Moving forward
Agrarian past gives way to jobs requiring new skills
Last Tuesday, on the Independent Bank building’s 17th floor, Glen Fenter stepped into a conference room dominated by a massive flat-screen television placed against one wall and windows offering a sweeping view of the Mississippi River.
For more than a generation, stricken towns and cities in the Arkansas and Mississippi Delta have emptied of people as families moved up that river. Tens of thousands of these Delta families have blended into Memphis, shaping a unique city storied for its grit and determination, its music, food and soft-spoken humanity, and also chided as backward, ill-educat- ed for the 21st century, a city destined to fail in an America obsessed with technology.
Fenter for more than two decades headed a community college in West Memphis, but for the last two years he has dealt indirectly with the aftermath of the mass migration from a special location. His office is inside a Downtown skyscraper built for the old financial district’s silk-stocking bank, the National Bank of Commerce, whose patrons included prosperous Delta planters and Memphis merchants when the city was prominent on the world cotton routes.
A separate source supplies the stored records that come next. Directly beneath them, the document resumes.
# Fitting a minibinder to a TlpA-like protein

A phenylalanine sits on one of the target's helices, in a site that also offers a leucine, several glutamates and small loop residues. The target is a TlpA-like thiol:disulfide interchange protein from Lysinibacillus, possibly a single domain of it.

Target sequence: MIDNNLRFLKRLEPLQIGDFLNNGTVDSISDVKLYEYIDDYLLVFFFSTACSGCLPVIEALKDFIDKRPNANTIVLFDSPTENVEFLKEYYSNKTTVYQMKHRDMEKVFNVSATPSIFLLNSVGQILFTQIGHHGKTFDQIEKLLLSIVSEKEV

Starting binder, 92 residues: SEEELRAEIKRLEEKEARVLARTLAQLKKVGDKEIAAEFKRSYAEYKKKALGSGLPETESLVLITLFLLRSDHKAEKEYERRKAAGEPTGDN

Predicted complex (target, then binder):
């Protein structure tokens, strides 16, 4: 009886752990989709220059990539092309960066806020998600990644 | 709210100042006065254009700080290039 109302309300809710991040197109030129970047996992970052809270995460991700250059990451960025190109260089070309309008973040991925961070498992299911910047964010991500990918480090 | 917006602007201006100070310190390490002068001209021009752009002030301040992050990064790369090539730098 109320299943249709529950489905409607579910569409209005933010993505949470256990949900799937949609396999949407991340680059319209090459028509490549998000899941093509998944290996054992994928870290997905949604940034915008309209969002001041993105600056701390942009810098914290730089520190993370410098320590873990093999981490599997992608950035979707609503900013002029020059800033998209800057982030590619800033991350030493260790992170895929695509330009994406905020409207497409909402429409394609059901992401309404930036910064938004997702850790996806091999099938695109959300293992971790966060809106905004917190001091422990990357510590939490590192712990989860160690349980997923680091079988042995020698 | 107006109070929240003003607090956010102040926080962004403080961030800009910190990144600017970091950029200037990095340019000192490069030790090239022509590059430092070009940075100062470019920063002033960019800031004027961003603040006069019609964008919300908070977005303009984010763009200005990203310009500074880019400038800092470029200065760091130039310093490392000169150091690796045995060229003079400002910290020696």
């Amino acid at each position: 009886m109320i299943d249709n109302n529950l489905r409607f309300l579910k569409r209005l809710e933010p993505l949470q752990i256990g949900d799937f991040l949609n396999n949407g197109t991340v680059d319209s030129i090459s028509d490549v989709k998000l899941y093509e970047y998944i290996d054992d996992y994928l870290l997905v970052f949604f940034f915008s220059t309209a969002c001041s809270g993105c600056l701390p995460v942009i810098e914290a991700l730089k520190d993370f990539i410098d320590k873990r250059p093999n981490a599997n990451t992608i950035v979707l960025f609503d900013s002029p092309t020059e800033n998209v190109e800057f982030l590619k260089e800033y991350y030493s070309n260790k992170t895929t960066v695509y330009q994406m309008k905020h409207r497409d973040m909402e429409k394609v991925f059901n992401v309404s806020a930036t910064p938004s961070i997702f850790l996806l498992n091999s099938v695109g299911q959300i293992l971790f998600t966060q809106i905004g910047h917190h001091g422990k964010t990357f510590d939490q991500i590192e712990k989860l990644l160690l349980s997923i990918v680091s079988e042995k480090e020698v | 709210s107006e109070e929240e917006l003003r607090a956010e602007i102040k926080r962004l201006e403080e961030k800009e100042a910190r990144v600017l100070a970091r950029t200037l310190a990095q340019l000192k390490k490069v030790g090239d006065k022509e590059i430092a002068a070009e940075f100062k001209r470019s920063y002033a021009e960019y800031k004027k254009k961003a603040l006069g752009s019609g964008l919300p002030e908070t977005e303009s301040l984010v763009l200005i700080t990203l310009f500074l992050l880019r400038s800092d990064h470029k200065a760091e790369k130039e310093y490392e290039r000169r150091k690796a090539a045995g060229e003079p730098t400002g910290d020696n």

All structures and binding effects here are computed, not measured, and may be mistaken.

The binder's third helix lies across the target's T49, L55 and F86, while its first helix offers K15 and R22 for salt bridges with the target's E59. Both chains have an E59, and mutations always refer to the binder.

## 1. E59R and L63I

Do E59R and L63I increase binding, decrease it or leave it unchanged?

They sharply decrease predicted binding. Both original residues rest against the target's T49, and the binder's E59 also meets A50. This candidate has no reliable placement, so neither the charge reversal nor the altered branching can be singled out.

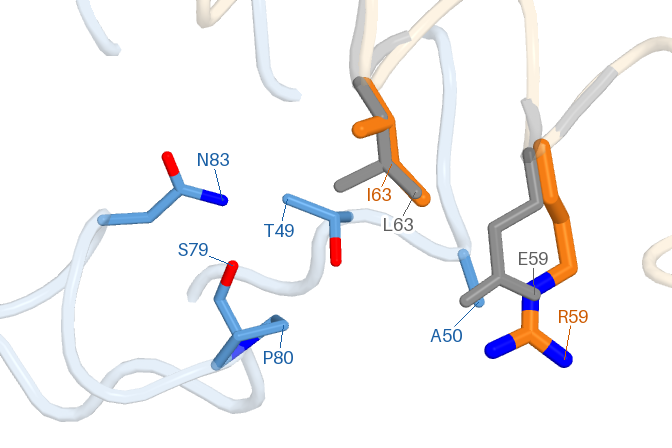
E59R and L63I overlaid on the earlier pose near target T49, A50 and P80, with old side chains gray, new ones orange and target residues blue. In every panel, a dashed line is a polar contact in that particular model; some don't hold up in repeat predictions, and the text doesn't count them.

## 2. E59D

Today, the cotton trade has faded, NBC is gone, the Delta lives precariously on corn and soybeans. Memphis has become a logistics, medical and tourism hub with too few jobs for the population, and home to a harried former college executive on the 17th floor of the I-Bank building.
He’s working toward the moment that massive television on the wall flips on and shows this: Videos of Memphians. Each tells their story of where they work and how they got there.
“We want to use role models in this community to change the misperception that there are not good jobs available for ordinary people,’’ Fenter said. With his soft drawl and white hair, Fenter looks like President Bill Clinton did in the 1990s.
In the White House, the former Arkansas governor helped launch the Delta Regional Authority to stem the poverty up and down the river.
But the under-funded federal agency fell short and the out-migration has continued.
Anyone who knows Memphis will tell you this city contains far more people than the families who came up from the Delta. But as University of Memphis economist John Gnuschke says, the steady trickle bolsters the 18.4-percent poverty rate.
As industrial-scale farming displaced farm hands, families left the Delta. Then factory jobs sagged. Between 1998 and 2014, nearly 70 of the 165 plants located in the five Mississippi Delta counties closest to metro Memphis closed. One in five jobs of all types vanished in the same counties. Greenville, regarded as a regal city when cotton prices surged during World War I, subsided to 32,700 residents by 2013, down 1,700 in three years.